» **Task prompt**: Look through the entries below and show every line containing the word "than".

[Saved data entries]
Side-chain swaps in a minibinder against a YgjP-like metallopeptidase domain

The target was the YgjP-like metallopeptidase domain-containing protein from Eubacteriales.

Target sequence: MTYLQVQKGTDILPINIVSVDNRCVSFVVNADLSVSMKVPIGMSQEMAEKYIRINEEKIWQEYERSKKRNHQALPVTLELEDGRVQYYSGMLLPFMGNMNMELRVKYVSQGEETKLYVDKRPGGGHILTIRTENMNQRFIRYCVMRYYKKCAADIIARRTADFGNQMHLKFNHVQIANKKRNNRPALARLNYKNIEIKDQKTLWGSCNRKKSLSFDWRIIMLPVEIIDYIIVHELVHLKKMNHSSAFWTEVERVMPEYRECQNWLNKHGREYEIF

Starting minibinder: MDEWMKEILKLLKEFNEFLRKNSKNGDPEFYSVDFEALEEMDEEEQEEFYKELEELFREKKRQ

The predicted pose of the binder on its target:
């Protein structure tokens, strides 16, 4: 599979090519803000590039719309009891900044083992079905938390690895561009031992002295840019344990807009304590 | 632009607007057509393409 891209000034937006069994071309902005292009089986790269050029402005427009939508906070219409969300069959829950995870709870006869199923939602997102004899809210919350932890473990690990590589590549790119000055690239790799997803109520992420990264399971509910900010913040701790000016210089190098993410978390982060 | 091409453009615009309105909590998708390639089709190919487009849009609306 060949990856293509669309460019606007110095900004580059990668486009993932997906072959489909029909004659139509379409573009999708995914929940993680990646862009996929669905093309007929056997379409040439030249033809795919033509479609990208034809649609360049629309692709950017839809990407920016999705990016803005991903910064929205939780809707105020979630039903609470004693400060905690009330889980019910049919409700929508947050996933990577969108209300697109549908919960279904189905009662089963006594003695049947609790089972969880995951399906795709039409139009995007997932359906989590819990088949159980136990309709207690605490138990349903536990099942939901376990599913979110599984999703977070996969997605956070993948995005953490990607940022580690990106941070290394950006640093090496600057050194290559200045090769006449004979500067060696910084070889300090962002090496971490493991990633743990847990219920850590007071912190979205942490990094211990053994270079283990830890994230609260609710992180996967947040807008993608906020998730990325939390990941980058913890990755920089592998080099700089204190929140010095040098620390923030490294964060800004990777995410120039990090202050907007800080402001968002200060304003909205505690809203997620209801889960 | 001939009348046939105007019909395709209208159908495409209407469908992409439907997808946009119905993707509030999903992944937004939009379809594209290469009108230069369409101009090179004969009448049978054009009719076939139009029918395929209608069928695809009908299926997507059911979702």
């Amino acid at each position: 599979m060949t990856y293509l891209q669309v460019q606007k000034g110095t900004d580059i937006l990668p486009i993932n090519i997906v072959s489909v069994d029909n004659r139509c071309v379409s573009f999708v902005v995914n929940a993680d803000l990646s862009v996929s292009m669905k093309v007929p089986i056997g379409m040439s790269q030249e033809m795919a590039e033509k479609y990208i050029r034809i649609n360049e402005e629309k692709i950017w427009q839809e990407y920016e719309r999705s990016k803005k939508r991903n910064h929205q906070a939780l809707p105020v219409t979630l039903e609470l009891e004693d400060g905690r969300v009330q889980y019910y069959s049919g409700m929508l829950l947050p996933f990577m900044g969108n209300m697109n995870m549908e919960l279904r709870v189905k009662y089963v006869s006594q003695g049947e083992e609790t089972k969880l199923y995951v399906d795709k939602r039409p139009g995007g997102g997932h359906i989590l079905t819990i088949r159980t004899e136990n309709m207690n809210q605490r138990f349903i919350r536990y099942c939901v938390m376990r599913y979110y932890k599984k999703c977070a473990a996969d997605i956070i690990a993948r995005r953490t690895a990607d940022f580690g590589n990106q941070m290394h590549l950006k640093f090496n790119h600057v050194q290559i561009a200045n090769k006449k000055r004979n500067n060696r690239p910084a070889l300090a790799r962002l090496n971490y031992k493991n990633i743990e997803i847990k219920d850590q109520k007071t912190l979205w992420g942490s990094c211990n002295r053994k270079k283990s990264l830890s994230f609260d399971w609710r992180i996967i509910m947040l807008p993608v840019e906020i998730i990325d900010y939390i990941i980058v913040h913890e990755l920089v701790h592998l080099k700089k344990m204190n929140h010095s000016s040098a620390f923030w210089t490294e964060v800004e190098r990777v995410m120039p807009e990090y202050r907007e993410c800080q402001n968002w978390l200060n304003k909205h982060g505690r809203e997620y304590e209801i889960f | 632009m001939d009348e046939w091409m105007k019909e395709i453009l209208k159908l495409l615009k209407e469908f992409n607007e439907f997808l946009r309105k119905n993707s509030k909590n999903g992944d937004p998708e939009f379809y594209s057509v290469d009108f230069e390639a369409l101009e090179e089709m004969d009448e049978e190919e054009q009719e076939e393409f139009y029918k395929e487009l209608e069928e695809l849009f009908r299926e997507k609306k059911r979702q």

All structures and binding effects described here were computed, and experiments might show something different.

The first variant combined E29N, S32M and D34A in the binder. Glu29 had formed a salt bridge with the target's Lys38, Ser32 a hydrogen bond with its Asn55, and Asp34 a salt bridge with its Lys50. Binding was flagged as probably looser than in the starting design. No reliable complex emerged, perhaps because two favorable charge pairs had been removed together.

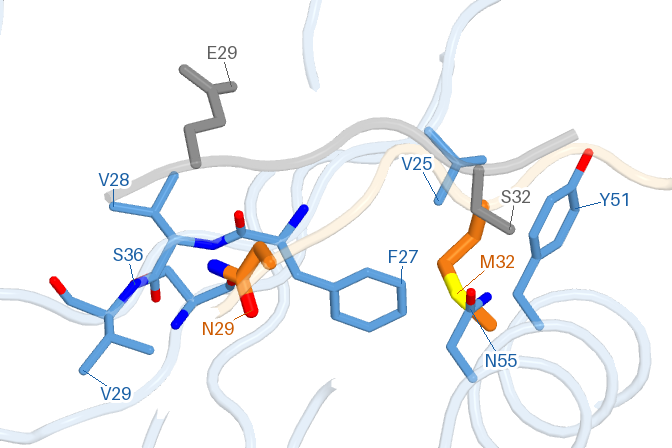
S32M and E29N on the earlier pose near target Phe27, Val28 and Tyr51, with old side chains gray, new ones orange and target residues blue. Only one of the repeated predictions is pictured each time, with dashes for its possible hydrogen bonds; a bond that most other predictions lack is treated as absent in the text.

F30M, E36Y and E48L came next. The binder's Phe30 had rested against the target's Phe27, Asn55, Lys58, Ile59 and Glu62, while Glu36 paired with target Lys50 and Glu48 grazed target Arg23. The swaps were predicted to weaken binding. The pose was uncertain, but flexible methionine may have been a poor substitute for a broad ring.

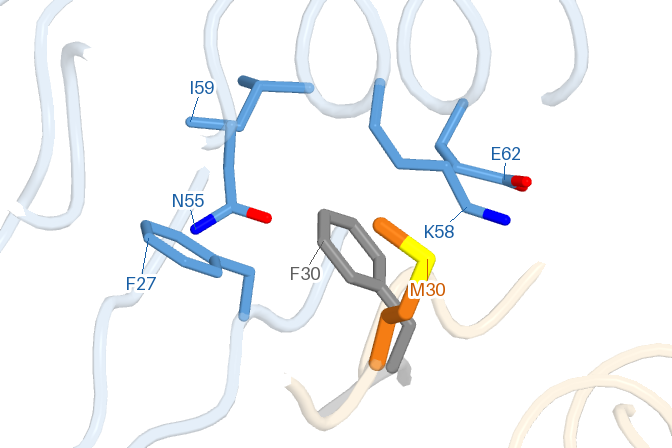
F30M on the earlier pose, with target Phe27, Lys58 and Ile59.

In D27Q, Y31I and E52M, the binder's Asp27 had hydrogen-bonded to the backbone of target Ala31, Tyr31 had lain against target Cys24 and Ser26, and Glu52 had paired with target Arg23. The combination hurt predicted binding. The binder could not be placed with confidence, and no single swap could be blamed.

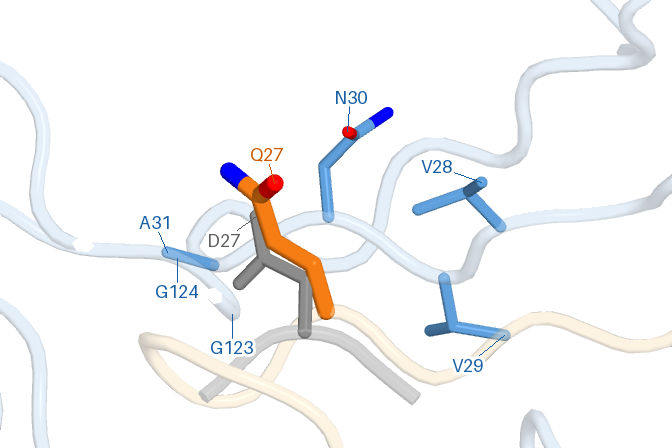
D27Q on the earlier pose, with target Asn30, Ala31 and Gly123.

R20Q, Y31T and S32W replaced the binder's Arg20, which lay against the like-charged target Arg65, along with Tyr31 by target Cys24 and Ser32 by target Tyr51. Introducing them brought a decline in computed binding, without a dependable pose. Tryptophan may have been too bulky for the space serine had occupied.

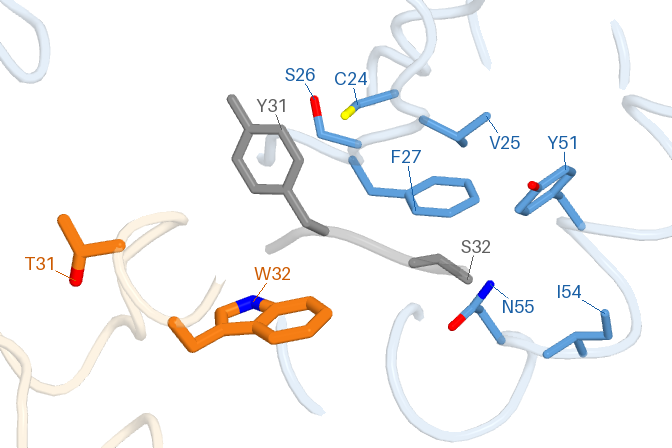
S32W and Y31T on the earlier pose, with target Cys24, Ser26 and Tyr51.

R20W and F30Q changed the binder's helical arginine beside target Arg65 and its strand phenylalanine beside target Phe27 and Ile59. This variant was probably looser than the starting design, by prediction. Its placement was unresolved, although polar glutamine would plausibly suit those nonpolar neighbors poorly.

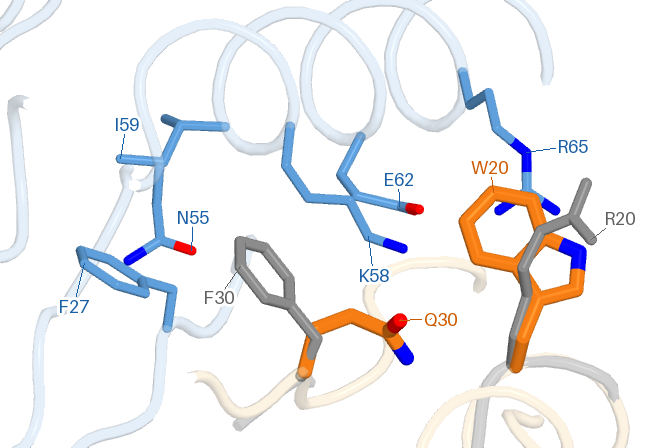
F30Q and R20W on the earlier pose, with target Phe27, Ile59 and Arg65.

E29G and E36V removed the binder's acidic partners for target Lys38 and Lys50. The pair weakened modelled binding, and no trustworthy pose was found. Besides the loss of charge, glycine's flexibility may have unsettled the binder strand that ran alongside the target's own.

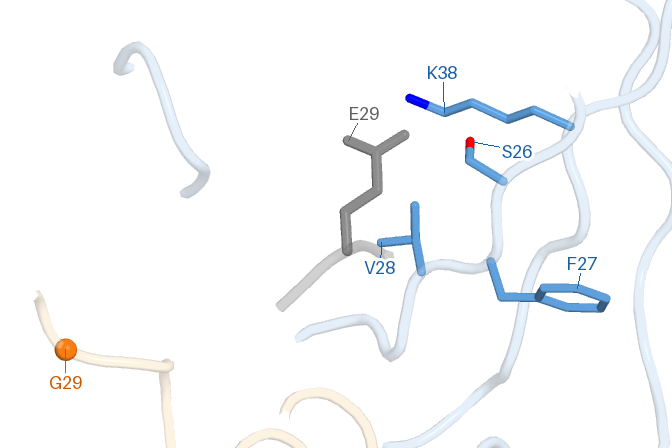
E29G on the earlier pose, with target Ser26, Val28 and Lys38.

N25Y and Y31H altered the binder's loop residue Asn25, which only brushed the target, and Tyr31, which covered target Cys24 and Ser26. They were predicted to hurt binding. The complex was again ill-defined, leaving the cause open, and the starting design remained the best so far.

» **Exercise response**:
The first variant combined E29N, S32M and D34A in the binder. Glu29 had formed a salt bridge with the target's Lys38, Ser32 a hydrogen bond with its Asn55, and Asp34 a salt bridge with its Lys50. Binding was flagged as probably looser than in the starting design. No reliable complex emerged, perhaps because two favorable charge pairs had been removed together.
R20W and F30Q changed the binder's helical arginine beside target Arg65 and its strand phenylalanine beside target Phe27 and Ile59. This variant was probably looser than the starting design, by prediction. Its placement was unresolved, although polar glutamine would plausibly suit those nonpolar neighbors poorly.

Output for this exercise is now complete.